> **Problem details**: Instruction for the entries below: return the part that opens with the line containing "What does D107E/Y111G" and closes with the line containing "What is the effect of D107N?", exactly, and no pictures.

[Records contained in a dataset]
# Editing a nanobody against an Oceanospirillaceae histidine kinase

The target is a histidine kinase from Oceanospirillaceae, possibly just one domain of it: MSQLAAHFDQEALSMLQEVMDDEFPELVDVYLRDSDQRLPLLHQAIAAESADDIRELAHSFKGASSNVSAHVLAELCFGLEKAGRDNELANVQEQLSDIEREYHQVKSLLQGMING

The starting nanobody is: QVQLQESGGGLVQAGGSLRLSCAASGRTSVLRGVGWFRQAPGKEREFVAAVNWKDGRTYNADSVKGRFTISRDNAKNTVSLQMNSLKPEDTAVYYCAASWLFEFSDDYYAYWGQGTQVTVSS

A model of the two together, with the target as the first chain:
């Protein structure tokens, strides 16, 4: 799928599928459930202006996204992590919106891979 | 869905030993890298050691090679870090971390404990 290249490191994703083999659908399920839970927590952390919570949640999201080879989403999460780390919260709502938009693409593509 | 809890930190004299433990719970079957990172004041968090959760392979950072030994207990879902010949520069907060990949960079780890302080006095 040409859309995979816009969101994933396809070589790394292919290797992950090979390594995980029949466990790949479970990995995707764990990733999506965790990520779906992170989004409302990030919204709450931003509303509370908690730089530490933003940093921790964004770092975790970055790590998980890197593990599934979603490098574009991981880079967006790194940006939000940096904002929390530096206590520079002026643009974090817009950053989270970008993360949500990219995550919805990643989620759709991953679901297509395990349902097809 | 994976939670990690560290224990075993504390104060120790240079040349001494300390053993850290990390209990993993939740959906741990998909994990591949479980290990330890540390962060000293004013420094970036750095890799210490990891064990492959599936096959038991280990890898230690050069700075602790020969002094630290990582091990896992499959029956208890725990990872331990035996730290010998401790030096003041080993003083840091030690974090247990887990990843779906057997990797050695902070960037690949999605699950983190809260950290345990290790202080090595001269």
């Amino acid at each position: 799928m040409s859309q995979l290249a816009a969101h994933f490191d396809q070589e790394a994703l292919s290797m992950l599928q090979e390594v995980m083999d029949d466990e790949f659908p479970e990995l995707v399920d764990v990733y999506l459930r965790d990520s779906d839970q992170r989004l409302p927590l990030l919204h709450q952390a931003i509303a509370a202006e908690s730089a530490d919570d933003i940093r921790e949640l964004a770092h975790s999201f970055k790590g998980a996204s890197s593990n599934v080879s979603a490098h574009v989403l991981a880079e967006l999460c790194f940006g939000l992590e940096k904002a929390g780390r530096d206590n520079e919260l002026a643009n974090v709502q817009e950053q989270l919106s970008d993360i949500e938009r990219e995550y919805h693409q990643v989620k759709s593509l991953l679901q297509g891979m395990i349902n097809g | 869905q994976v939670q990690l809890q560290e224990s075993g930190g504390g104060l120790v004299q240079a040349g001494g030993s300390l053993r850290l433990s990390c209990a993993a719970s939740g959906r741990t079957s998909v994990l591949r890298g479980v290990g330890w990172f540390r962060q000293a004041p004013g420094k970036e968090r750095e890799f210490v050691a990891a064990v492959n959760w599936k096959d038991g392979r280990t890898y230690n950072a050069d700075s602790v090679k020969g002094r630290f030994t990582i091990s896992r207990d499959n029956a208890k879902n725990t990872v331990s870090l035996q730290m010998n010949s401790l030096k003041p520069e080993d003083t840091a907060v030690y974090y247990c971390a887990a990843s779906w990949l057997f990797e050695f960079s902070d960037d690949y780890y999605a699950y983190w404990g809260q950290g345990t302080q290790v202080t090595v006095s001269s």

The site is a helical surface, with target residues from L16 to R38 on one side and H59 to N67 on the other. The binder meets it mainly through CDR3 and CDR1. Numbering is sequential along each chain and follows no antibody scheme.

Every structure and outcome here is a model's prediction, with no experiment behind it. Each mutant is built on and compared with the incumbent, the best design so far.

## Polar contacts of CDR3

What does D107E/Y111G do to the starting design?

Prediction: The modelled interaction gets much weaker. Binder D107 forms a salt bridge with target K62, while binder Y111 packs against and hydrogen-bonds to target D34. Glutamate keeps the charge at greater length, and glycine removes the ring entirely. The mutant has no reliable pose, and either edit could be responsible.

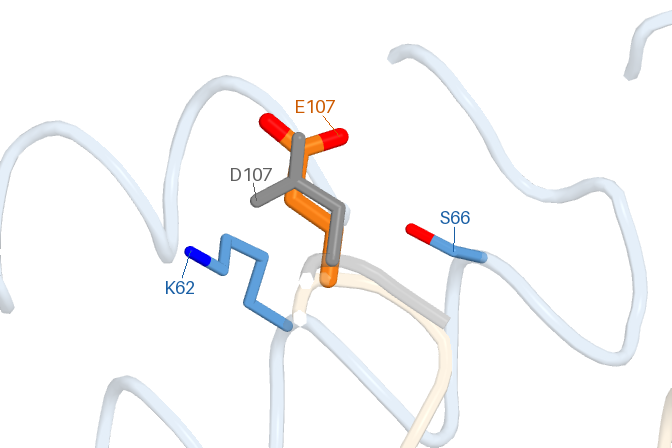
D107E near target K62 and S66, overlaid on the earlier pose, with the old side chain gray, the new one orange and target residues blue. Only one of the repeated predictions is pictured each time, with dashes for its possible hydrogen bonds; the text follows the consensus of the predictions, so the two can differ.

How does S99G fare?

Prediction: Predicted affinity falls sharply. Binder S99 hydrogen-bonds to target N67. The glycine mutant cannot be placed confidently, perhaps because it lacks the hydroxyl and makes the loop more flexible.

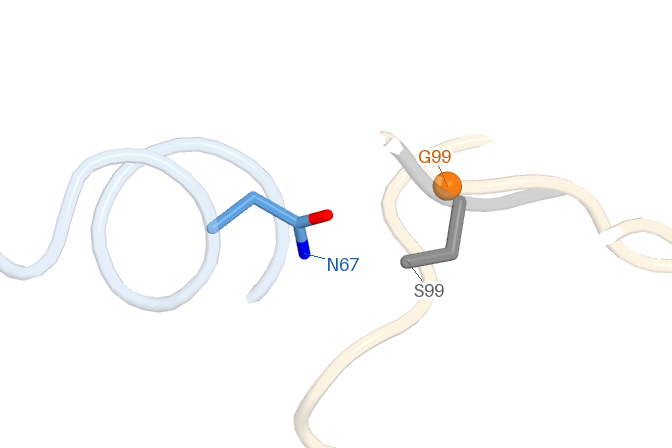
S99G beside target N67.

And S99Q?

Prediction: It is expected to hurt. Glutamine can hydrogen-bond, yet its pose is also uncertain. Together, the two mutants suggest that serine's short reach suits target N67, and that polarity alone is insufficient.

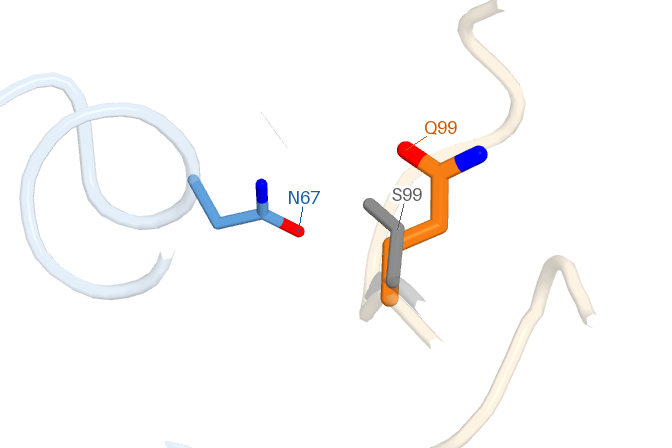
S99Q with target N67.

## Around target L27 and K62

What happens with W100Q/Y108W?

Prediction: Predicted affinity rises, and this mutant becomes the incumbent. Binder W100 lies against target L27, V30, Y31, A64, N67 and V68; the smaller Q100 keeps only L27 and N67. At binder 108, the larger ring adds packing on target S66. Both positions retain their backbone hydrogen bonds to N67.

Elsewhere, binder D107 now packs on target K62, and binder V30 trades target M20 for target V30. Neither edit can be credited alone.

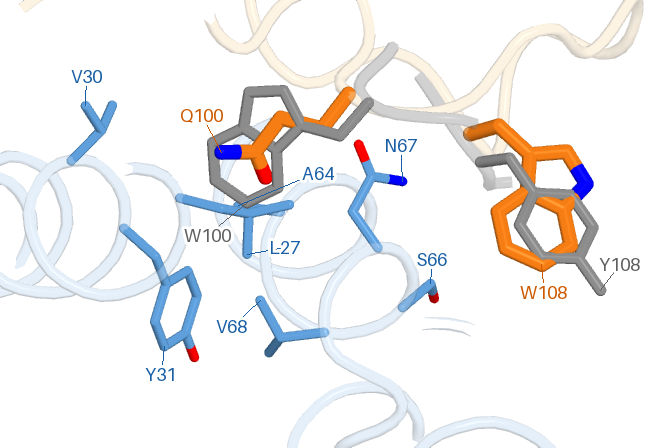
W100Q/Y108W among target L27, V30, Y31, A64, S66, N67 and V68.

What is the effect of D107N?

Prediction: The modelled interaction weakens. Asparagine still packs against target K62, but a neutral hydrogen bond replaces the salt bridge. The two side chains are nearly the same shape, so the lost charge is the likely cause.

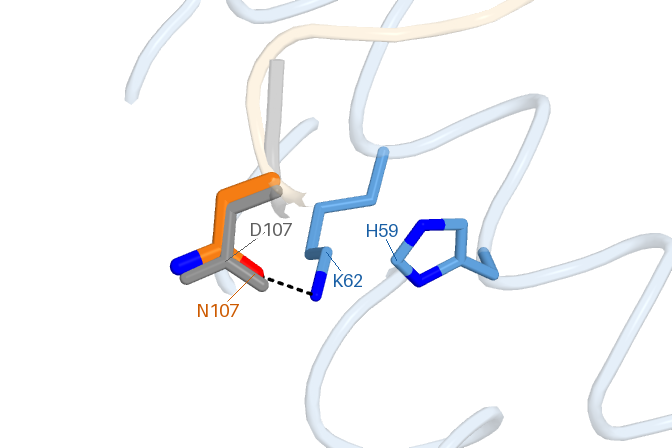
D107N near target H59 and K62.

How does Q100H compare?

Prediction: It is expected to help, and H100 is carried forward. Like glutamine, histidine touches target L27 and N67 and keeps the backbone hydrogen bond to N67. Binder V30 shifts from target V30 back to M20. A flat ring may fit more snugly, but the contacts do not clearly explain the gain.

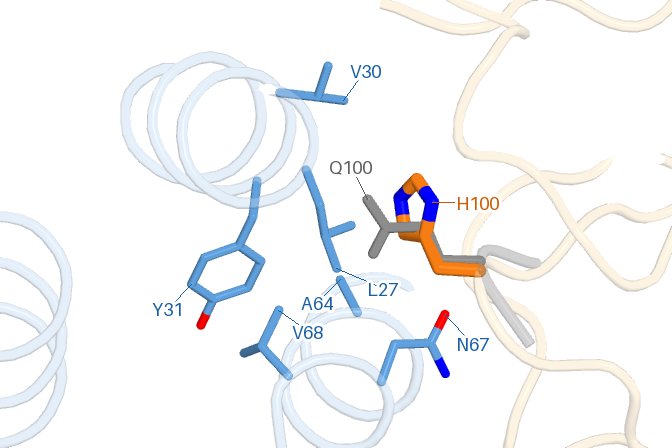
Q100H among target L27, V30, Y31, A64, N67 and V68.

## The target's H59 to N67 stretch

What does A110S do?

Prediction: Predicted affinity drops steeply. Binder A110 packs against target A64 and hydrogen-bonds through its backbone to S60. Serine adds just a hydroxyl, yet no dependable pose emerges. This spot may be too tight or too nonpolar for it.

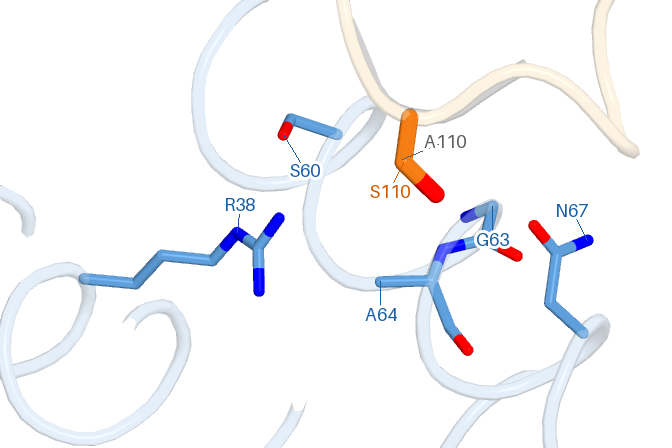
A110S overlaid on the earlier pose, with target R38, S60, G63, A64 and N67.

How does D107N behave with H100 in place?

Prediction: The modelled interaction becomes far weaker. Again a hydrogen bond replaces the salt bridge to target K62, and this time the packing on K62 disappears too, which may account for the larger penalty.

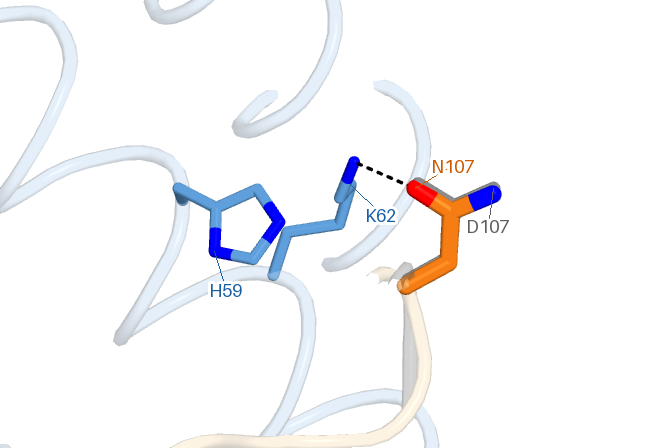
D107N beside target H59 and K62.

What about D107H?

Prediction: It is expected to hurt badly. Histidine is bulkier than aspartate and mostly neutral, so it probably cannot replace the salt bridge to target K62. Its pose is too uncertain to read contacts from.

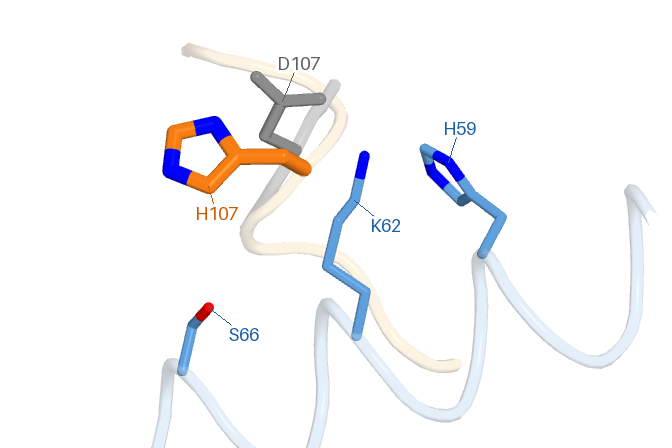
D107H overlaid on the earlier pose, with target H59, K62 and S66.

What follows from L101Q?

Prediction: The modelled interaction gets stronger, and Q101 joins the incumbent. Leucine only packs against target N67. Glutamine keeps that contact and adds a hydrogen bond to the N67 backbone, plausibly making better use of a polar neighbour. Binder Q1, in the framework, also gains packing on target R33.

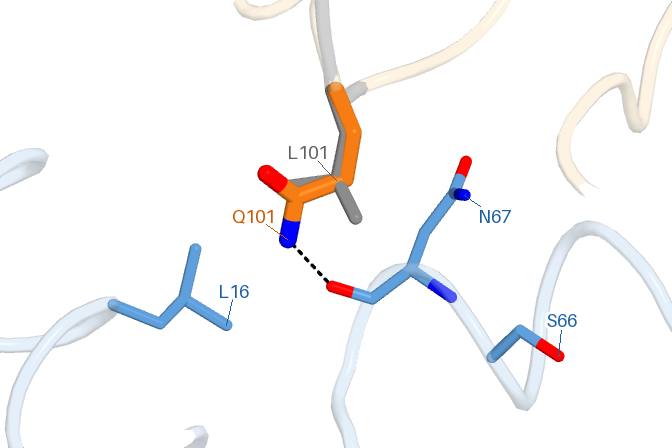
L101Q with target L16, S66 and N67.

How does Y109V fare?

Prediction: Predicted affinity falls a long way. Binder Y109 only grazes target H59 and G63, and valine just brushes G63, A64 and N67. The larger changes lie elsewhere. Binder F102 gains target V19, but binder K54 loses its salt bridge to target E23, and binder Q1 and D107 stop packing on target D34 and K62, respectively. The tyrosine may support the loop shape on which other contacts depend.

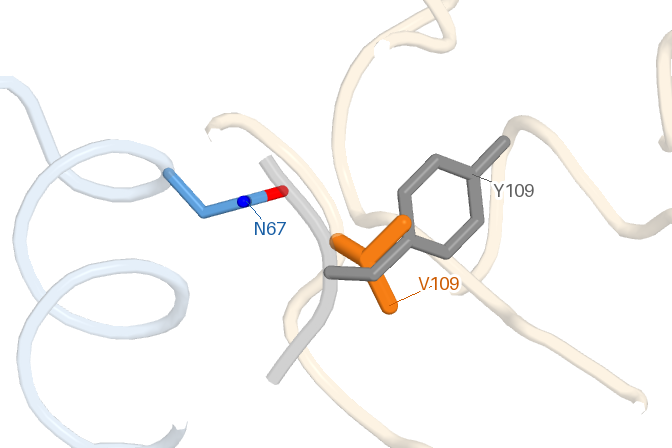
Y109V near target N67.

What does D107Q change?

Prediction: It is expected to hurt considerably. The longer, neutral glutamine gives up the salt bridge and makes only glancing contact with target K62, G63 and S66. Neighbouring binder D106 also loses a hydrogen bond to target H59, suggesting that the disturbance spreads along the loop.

> **Answer box**:
What does D107E/Y111G do to the starting design?

Prediction: The modelled interaction gets much weaker. Binder D107 forms a salt bridge with target K62, while binder Y111 packs against and hydrogen-bonds to target D34. Glutamate keeps the charge at greater length, and glycine removes the ring entirely. The mutant has no reliable pose, and either edit could be responsible.

D107E near target K62 and S66, overlaid on the earlier pose, with the old side chain gray, the new one orange and target residues blue. Only one of the repeated predictions is pictured each time, with dashes for its possible hydrogen bonds; the text follows the consensus of the predictions, so the two can differ.

How does S99G fare?

Prediction: Predicted affinity falls sharply. Binder S99 hydrogen-bonds to target N67. The glycine mutant cannot be placed confidently, perhaps because it lacks the hydroxyl and makes the loop more flexible.

S99G beside target N67.

And S99Q?

Prediction: It is expected to hurt. Glutamine can hydrogen-bond, yet its pose is also uncertain. Together, the two mutants suggest that serine's short reach suits target N67, and that polarity alone is insufficient.

S99Q with target N67.

## Around target L27 and K62

What happens with W100Q/Y108W?

Prediction: Predicted affinity rises, and this mutant becomes the incumbent. Binder W100 lies against target L27, V30, Y31, A64, N67 and V68; the smaller Q100 keeps only L27 and N67. At binder 108, the larger ring adds packing on target S66. Both positions retain their backbone hydrogen bonds to N67.

Elsewhere, binder D107 now packs on target K62, and binder V30 trades target M20 for target V30. Neither edit can be credited alone.

W100Q/Y108W among target L27, V30, Y31, A64, S66, N67 and V68.

What is the effect of D107N?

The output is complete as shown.